I work in the areas of experimental psycholinguistics, experimental cognitive linguistics, bilingual cognition, linguistic and cultural relativity, first, second and additional language learning.
I would be happy to supervise projects in experimental psycholinguistics, experimental cognitive linguistics, bilingual cognition, linguistic and cultural relativity, first, second and additional language learning. For more information see my research interests section.
The main questions that guide my research concern language-driven human cognition and can be summarised as follows:
1. To what extent do speakers with different cultural and linguistic backgrounds think and perceive the world differently?
2. To what extent does additional language learning transform the way we perceive the world?
Recent research programmes have looked at the effects of colour terminology on colour categorical perception, the relationship between grammatical aspect and perception of goal-oriented motion events, the lexicalization of path, manner and causation of motion and motion event cognition, the effects of grammatical gender on object perception, the count/mass noun distinction and the construal of individuation, in populations such as monolingual, bilingual, and multilingual adults, child L1 and L2 acquirers, instructed and naturalistic foreign language learners, and involving speakers of languages such as Afrikaans, Arabic, English, French, German, Greek, Japanese, Sotho, Spanish, Swati, Swedish, Tswana, Xhosa, Zulu.

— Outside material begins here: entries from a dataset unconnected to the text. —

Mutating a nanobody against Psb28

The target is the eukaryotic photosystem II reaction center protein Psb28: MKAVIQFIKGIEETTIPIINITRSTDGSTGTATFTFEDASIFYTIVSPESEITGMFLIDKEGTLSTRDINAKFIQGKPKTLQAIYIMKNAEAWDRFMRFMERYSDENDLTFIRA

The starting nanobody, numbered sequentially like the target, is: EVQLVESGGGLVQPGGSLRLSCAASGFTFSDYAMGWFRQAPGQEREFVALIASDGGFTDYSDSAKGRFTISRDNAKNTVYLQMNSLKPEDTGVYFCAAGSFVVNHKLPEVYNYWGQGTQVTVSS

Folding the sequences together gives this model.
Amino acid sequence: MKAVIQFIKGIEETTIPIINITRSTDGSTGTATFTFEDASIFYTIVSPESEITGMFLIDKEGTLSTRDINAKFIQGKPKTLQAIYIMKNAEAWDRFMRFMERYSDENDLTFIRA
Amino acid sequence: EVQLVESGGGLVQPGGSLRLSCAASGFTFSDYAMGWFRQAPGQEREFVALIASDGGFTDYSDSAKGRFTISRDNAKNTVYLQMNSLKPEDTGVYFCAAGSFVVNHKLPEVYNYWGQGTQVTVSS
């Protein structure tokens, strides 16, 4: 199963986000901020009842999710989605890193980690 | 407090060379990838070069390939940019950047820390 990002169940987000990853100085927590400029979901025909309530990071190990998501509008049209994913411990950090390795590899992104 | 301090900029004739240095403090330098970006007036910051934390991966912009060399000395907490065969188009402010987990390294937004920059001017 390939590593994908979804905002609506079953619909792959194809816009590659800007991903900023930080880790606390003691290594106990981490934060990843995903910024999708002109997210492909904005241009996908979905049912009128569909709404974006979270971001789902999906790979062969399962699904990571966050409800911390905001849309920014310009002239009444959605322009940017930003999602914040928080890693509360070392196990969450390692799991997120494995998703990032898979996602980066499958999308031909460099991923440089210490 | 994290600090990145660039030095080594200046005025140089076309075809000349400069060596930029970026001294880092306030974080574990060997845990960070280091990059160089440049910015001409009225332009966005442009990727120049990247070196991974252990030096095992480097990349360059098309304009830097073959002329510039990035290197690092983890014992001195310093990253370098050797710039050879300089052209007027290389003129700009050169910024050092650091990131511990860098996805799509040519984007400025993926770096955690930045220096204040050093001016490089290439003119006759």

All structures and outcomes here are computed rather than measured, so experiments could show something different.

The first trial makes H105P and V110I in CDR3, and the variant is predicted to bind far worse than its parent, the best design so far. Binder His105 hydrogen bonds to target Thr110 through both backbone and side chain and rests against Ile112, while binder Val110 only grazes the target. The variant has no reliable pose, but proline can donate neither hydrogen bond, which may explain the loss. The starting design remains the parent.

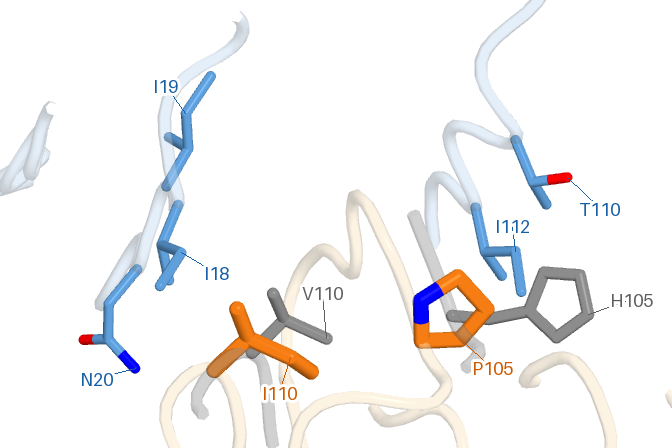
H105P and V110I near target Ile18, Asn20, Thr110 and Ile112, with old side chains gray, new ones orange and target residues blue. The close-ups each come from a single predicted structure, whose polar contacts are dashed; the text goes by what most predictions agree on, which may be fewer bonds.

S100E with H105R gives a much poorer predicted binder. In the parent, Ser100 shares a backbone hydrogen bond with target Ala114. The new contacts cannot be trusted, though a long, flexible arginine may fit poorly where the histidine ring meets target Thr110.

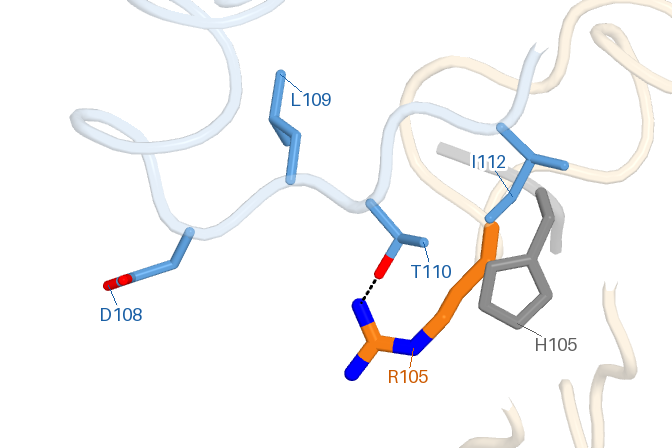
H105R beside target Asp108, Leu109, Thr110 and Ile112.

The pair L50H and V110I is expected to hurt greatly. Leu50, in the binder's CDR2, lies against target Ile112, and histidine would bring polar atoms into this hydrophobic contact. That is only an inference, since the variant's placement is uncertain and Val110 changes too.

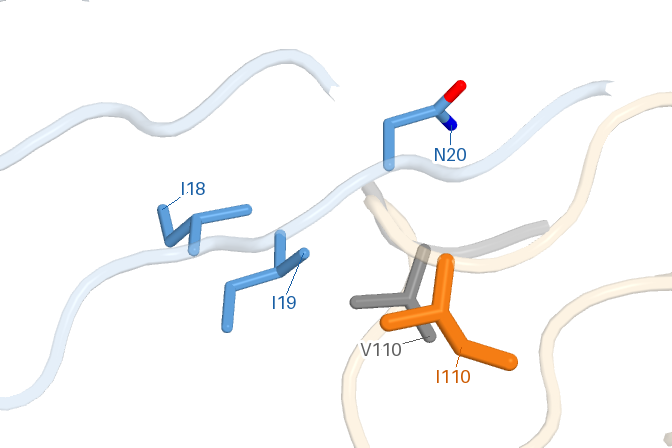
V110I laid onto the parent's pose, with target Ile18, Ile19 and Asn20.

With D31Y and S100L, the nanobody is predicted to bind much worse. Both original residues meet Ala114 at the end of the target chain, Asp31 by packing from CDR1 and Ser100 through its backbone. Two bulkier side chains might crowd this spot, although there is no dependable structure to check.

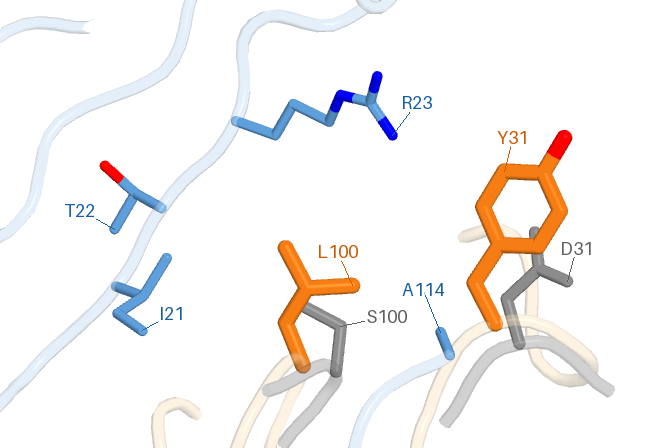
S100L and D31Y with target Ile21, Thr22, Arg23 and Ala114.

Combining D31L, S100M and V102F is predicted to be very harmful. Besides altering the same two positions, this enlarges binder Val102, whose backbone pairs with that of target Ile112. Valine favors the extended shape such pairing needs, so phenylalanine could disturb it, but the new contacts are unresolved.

After obtaining my PhD on the effects of second language acquisition on cognition from the University of Essex in 2006, I held two post-doctoral positions at Brunel University and the University of Essex. I then took Lectureship positions at Bangor University and Newcastle University, and a Readership in Multilingualism at the University of Reading. I came to Lancaster as a Professor of Applied Linguistics in October 2014.